Health Dept. completes purging of newborn screening data

Newborn blood sample
A 1-day-old baby boy's heel is pricked for blood during a newborn screening to detect phenylketonuria and many other disorders at Washington Hospital Center in Washington, D.C., in 2010.
J. Scott Applewhite / AP

The Minnesota Department of Health has finished destroying all newborn screening test results created before Nov. 16, 2011.

The agency was required as part of a settlement with families to destroy all newborn blood spots and screening results created before Nov. 16, 2011, because the Health Department had not obtained parental permission to store the material.

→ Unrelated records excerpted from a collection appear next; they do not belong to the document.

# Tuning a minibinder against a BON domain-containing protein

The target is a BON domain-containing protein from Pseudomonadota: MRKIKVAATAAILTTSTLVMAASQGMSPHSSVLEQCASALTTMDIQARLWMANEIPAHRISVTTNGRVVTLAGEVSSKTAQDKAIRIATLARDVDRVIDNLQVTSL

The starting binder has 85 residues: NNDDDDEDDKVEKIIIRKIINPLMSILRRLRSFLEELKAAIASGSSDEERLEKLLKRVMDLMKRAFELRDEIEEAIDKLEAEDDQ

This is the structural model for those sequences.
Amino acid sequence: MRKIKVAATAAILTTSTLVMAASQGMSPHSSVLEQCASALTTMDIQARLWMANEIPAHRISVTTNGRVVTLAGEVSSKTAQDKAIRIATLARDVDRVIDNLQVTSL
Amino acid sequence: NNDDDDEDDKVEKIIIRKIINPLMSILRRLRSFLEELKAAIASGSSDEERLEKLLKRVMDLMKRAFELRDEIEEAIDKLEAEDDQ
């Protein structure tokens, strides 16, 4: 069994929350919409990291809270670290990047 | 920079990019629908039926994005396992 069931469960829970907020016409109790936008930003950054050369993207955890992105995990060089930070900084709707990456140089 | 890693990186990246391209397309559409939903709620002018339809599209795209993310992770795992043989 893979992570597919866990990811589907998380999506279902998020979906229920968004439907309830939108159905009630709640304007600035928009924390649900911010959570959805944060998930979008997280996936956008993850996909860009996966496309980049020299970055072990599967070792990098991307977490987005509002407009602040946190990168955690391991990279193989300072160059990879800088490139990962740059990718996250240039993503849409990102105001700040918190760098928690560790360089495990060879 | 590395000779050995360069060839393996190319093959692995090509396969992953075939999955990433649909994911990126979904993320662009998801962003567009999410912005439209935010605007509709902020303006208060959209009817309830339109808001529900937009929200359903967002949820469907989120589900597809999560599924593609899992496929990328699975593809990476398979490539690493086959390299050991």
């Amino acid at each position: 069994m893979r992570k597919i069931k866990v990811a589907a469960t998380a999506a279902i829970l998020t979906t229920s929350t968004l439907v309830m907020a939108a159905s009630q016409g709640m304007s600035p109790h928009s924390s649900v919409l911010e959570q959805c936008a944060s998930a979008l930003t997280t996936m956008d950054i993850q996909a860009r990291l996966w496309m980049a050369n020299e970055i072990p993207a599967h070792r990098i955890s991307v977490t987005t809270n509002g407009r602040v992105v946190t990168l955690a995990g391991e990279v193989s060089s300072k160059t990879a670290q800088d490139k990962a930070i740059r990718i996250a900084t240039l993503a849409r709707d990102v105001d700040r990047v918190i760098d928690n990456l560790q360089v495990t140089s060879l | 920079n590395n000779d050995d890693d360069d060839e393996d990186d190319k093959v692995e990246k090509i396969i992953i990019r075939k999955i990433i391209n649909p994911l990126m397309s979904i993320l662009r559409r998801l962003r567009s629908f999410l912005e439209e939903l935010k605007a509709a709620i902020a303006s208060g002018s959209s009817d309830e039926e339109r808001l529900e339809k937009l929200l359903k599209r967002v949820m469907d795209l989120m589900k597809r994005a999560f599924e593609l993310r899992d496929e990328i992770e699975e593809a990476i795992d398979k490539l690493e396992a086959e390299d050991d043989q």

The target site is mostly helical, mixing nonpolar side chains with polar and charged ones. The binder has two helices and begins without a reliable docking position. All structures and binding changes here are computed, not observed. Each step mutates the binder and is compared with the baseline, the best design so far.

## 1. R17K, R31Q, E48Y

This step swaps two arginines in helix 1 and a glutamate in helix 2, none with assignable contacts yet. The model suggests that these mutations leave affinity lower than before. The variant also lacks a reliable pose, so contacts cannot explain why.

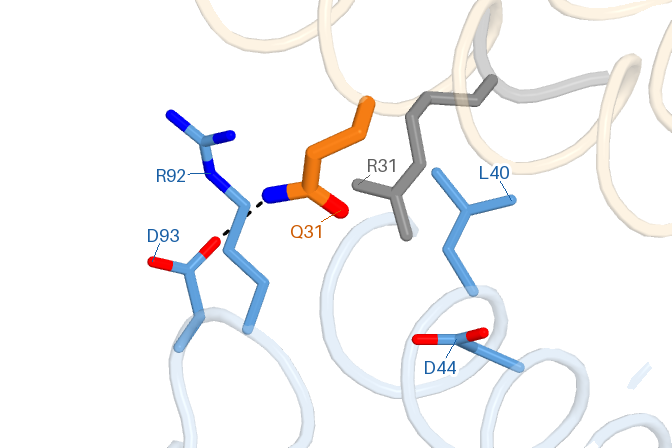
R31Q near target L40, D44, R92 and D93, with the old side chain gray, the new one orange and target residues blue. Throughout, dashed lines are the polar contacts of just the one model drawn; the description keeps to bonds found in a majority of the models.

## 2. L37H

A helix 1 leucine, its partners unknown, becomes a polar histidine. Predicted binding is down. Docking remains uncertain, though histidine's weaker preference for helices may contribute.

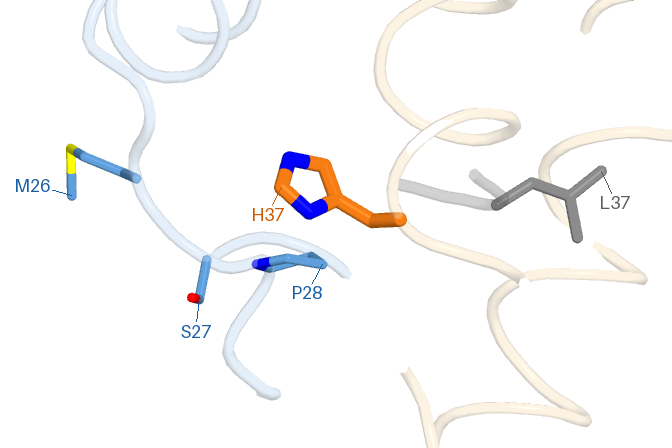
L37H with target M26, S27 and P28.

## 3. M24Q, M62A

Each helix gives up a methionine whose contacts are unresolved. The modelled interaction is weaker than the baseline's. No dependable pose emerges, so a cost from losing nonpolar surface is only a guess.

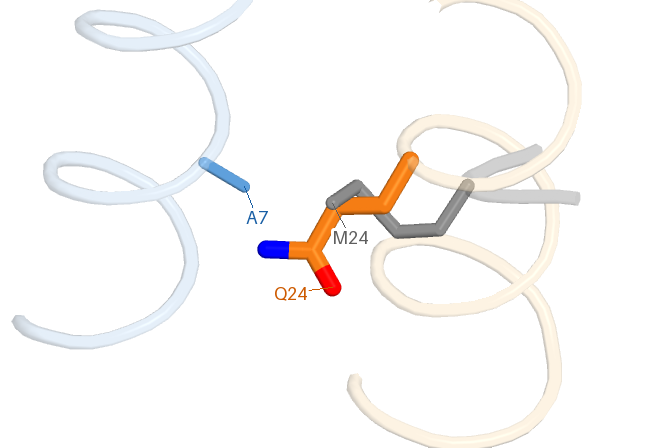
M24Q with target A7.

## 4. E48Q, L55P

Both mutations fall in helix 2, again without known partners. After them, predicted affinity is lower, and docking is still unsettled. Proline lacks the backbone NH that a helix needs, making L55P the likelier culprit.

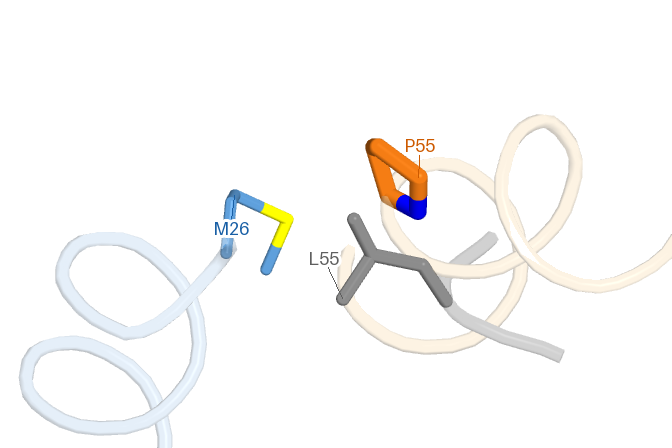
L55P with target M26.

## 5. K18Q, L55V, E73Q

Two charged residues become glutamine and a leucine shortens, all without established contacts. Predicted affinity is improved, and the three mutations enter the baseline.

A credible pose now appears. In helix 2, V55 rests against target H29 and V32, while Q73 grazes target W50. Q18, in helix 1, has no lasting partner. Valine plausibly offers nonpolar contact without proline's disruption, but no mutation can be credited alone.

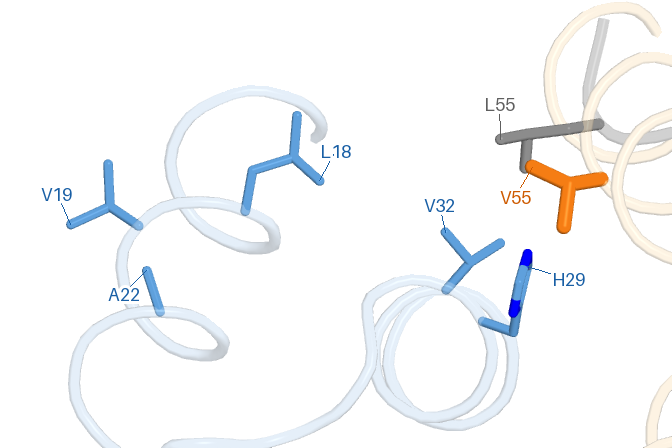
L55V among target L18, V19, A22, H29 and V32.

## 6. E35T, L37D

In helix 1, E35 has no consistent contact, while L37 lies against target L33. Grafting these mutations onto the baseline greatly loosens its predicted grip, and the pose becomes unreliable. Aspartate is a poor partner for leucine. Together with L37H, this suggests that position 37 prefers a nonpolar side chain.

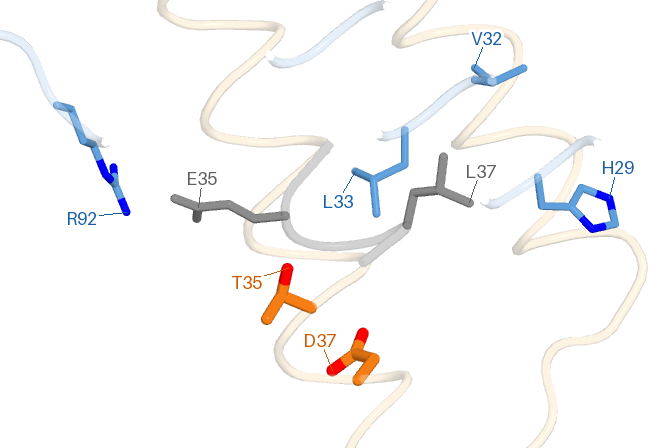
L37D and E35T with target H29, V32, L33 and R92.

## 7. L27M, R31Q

Assistant Commissioner Aggie Leitheiser said the state destroyed around a million blood spots samples in January. She said most of the test results were erased at the same time. "But then it took us some time to go through and find the backups or the extra copies that were in the database system," she said. "And it just took us time to make sure that we were confident that we had found all the places."

Leitheiser said the Mayo Clinic, which had a contract to test some of the samples, has also purged its archives. "We've been working with them and we have assurance from them through their data collection system and their data analysis that they've cleaned everything out as well," Leitheiser said.

A new law that took effect in August allows the Health Department to store newborn screening data indefinitely. Parents can opt out of the storing plan.